▶ _HOW TO COMPLETE THIS TASK_:
Reprint all entries without any alteration.

▶ _Records from a collection_:
--
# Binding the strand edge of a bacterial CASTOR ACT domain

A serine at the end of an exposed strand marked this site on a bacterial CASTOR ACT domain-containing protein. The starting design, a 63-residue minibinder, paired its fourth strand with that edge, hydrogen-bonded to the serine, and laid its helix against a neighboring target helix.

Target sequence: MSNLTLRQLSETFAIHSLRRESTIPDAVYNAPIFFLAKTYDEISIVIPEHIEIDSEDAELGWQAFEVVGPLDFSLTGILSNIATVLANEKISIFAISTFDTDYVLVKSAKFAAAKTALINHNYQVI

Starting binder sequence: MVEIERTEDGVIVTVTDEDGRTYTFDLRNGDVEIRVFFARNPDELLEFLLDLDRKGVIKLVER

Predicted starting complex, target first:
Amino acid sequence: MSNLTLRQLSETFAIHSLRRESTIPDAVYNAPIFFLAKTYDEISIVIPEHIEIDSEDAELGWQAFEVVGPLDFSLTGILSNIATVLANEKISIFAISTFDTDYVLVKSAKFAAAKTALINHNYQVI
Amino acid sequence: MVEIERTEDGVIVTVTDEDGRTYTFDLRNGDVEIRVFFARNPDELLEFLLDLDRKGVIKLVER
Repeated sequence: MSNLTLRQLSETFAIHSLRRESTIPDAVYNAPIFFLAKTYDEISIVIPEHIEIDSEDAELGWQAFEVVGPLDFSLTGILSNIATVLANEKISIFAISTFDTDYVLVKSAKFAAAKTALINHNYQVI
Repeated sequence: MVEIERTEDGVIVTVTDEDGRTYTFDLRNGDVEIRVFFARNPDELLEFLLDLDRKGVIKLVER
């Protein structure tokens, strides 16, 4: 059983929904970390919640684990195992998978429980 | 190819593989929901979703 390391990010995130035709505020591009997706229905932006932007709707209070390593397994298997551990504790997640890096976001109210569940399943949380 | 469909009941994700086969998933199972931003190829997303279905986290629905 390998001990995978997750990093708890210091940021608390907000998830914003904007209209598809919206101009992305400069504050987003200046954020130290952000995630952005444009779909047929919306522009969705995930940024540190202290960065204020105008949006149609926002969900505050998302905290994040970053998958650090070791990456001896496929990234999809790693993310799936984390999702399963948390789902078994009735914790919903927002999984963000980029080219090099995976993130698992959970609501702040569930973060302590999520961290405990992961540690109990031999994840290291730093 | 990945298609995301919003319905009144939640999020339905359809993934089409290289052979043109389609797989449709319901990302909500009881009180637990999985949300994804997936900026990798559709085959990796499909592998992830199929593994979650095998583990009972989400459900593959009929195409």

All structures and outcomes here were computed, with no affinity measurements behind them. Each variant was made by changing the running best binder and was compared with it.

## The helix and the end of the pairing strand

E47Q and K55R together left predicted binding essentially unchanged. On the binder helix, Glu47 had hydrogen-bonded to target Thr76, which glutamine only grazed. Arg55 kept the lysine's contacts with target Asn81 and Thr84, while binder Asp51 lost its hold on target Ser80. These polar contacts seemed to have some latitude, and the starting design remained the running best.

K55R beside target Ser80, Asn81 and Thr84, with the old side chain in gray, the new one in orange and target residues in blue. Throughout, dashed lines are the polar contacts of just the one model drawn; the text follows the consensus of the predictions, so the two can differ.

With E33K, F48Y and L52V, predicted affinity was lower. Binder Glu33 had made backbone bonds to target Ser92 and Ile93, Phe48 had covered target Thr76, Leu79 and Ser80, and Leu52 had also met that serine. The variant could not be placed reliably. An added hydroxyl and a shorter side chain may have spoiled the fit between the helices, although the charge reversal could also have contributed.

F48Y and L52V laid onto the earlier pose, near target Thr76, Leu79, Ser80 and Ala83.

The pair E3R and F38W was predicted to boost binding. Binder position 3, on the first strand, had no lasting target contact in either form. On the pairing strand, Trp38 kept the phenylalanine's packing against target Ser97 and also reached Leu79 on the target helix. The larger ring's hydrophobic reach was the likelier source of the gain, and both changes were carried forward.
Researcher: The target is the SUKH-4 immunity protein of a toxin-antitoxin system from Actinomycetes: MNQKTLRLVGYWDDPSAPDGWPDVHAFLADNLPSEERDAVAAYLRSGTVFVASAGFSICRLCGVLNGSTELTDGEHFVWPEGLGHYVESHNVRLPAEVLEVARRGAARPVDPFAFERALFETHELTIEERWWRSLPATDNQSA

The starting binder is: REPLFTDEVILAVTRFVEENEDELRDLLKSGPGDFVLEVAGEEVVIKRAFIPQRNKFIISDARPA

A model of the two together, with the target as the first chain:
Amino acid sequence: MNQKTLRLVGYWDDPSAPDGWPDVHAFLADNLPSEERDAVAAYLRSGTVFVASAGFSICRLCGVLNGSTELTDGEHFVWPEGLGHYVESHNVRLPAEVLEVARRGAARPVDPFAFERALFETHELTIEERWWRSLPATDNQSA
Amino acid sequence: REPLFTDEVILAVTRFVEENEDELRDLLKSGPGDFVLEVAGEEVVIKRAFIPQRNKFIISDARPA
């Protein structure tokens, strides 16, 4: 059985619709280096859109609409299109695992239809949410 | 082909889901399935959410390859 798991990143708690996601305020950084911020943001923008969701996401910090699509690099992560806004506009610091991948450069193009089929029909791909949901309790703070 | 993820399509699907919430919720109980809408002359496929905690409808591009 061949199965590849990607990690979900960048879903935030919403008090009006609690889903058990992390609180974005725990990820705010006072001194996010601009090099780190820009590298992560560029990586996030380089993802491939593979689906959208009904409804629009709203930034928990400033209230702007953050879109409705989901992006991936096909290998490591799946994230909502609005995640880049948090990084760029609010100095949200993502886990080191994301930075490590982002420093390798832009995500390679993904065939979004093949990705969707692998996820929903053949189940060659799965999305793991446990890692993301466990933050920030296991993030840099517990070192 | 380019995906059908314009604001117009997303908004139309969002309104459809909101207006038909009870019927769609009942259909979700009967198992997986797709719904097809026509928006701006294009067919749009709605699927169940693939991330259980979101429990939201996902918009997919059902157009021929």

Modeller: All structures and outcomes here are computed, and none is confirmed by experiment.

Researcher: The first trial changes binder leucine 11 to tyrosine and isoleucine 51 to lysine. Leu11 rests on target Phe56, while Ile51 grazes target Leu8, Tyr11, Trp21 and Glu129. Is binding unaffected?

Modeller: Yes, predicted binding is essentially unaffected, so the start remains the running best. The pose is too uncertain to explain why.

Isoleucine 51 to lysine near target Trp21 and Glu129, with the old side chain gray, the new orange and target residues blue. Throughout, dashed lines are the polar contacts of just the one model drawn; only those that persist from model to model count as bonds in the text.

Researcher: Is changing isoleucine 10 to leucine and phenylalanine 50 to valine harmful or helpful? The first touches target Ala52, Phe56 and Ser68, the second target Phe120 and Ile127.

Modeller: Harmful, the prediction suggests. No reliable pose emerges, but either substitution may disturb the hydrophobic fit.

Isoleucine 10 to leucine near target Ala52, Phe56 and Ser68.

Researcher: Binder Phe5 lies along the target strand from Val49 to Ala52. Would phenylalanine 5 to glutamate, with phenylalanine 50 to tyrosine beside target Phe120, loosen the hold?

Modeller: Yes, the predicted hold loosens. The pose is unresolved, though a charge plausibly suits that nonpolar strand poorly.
--
▶ _RESULT OF THE EXERCISE_:
# Binding the strand edge of a bacterial CASTOR ACT domain

A serine at the end of an exposed strand marked this site on a bacterial CASTOR ACT domain-containing protein. The starting design, a 63-residue minibinder, paired its fourth strand with that edge, hydrogen-bonded to the serine, and laid its helix against a neighboring target helix.

Target sequence: MSNLTLRQLSETFAIHSLRRESTIPDAVYNAPIFFLAKTYDEISIVIPEHIEIDSEDAELGWQAFEVVGPLDFSLTGILSNIATVLANEKISIFAISTFDTDYVLVKSAKFAAAKTALINHNYQVI

Starting binder sequence: MVEIERTEDGVIVTVTDEDGRTYTFDLRNGDVEIRVFFARNPDELLEFLLDLDRKGVIKLVER

Predicted starting complex, target first:
Amino acid sequence: MSNLTLRQLSETFAIHSLRRESTIPDAVYNAPIFFLAKTYDEISIVIPEHIEIDSEDAELGWQAFEVVGPLDFSLTGILSNIATVLANEKISIFAISTFDTDYVLVKSAKFAAAKTALINHNYQVI
Amino acid sequence: MVEIERTEDGVIVTVTDEDGRTYTFDLRNGDVEIRVFFARNPDELLEFLLDLDRKGVIKLVER
Repeated sequence: MSNLTLRQLSETFAIHSLRRESTIPDAVYNAPIFFLAKTYDEISIVIPEHIEIDSEDAELGWQAFEVVGPLDFSLTGILSNIATVLANEKISIFAISTFDTDYVLVKSAKFAAAKTALINHNYQVI
Repeated sequence: MVEIERTEDGVIVTVTDEDGRTYTFDLRNGDVEIRVFFARNPDELLEFLLDLDRKGVIKLVER
């Protein structure tokens, strides 16, 4: 059983929904970390919640684990195992998978429980 | 190819593989929901979703 390391990010995130035709505020591009997706229905932006932007709707209070390593397994298997551990504790997640890096976001109210569940399943949380 | 469909009941994700086969998933199972931003190829997303279905986290629905 390998001990995978997750990093708890210091940021608390907000998830914003904007209209598809919206101009992305400069504050987003200046954020130290952000995630952005444009779909047929919306522009969705995930940024540190202290960065204020105008949006149609926002969900505050998302905290994040970053998958650090070791990456001896496929990234999809790693993310799936984390999702399963948390789902078994009735914790919903927002999984963000980029080219090099995976993130698992959970609501702040569930973060302590999520961290405990992961540690109990031999994840290291730093 | 990945298609995301919003319905009144939640999020339905359809993934089409290289052979043109389609797989449709319901990302909500009881009180637990999985949300994804997936900026990798559709085959990796499909592998992830199929593994979650095998583990009972989400459900593959009929195409």

All structures and outcomes here were computed, with no affinity measurements behind them. Each variant was made by changing the running best binder and was compared with it.

## The helix and the end of the pairing strand

E47Q and K55R together left predicted binding essentially unchanged. On the binder helix, Glu47 had hydrogen-bonded to target Thr76, which glutamine only grazed. Arg55 kept the lysine's contacts with target Asn81 and Thr84, while binder Asp51 lost its hold on target Ser80. These polar contacts seemed to have some latitude, and the starting design remained the running best.

K55R beside target Ser80, Asn81 and Thr84, with the old side chain in gray, the new one in orange and target residues in blue. Throughout, dashed lines are the polar contacts of just the one model drawn; the text follows the consensus of the predictions, so the two can differ.

With E33K, F48Y and L52V, predicted affinity was lower. Binder Glu33 had made backbone bonds to target Ser92 and Ile93, Phe48 had covered target Thr76, Leu79 and Ser80, and Leu52 had also met that serine. The variant could not be placed reliably. An added hydroxyl and a shorter side chain may have spoiled the fit between the helices, although the charge reversal could also have contributed.

F48Y and L52V laid onto the earlier pose, near target Thr76, Leu79, Ser80 and Ala83.

The pair E3R and F38W was predicted to boost binding. Binder position 3, on the first strand, had no lasting target contact in either form. On the pairing strand, Trp38 kept the phenylalanine's packing against target Ser97 and also reached Leu79 on the target helix. The larger ring's hydrophobic reach was the likelier source of the gain, and both changes were carried forward.
Researcher: The target is the SUKH-4 immunity protein of a toxin-antitoxin system from Actinomycetes: MNQKTLRLVGYWDDPSAPDGWPDVHAFLADNLPSEERDAVAAYLRSGTVFVASAGFSICRLCGVLNGSTELTDGEHFVWPEGLGHYVESHNVRLPAEVLEVARRGAARPVDPFAFERALFETHELTIEERWWRSLPATDNQSA

The starting binder is: REPLFTDEVILAVTRFVEENEDELRDLLKSGPGDFVLEVAGEEVVIKRAFIPQRNKFIISDARPA

A model of the two together, with the target as the first chain:
Amino acid sequence: MNQKTLRLVGYWDDPSAPDGWPDVHAFLADNLPSEERDAVAAYLRSGTVFVASAGFSICRLCGVLNGSTELTDGEHFVWPEGLGHYVESHNVRLPAEVLEVARRGAARPVDPFAFERALFETHELTIEERWWRSLPATDNQSA
Amino acid sequence: REPLFTDEVILAVTRFVEENEDELRDLLKSGPGDFVLEVAGEEVVIKRAFIPQRNKFIISDARPA
């Protein structure tokens, strides 16, 4: 059985619709280096859109609409299109695992239809949410 | 082909889901399935959410390859 798991990143708690996601305020950084911020943001923008969701996401910090699509690099992560806004506009610091991948450069193009089929029909791909949901309790703070 | 993820399509699907919430919720109980809408002359496929905690409808591009 061949199965590849990607990690979900960048879903935030919403008090009006609690889903058990992390609180974005725990990820705010006072001194996010601009090099780190820009590298992560560029990586996030380089993802491939593979689906959208009904409804629009709203930034928990400033209230702007953050879109409705989901992006991936096909290998490591799946994230909502609005995640880049948090990084760029609010100095949200993502886990080191994301930075490590982002420093390798832009995500390679993904065939979004093949990705969707692998996820929903053949189940060659799965999305793991446990890692993301466990933050920030296991993030840099517990070192 | 380019995906059908314009604001117009997303908004139309969002309104459809909101207006038909009870019927769609009942259909979700009967198992997986797709719904097809026509928006701006294009067919749009709605699927169940693939991330259980979101429990939201996902918009997919059902157009021929």

Modeller: All structures and outcomes here are computed, and none is confirmed by experiment.

Researcher: The first trial changes binder leucine 11 to tyrosine and isoleucine 51 to lysine. Leu11 rests on target Phe56, while Ile51 grazes target Leu8, Tyr11, Trp21 and Glu129. Is binding unaffected?

Modeller: Yes, predicted binding is essentially unaffected, so the start remains the running best. The pose is too uncertain to explain why.

Isoleucine 51 to lysine near target Trp21 and Glu129, with the old side chain gray, the new orange and target residues blue. Throughout, dashed lines are the polar contacts of just the one model drawn; only those that persist from model to model count as bonds in the text.

Researcher: Is changing isoleucine 10 to leucine and phenylalanine 50 to valine harmful or helpful? The first touches target Ala52, Phe56 and Ser68, the second target Phe120 and Ile127.

Modeller: Harmful, the prediction suggests. No reliable pose emerges, but either substitution may disturb the hydrophobic fit.

Isoleucine 10 to leucine near target Ala52, Phe56 and Ser68.

Researcher: Binder Phe5 lies along the target strand from Val49 to Ala52. Would phenylalanine 5 to glutamate, with phenylalanine 50 to tyrosine beside target Phe120, loosen the hold?

Modeller: Yes, the predicted hold loosens. The pose is unresolved, though a charge plausibly suits that nonpolar strand poorly.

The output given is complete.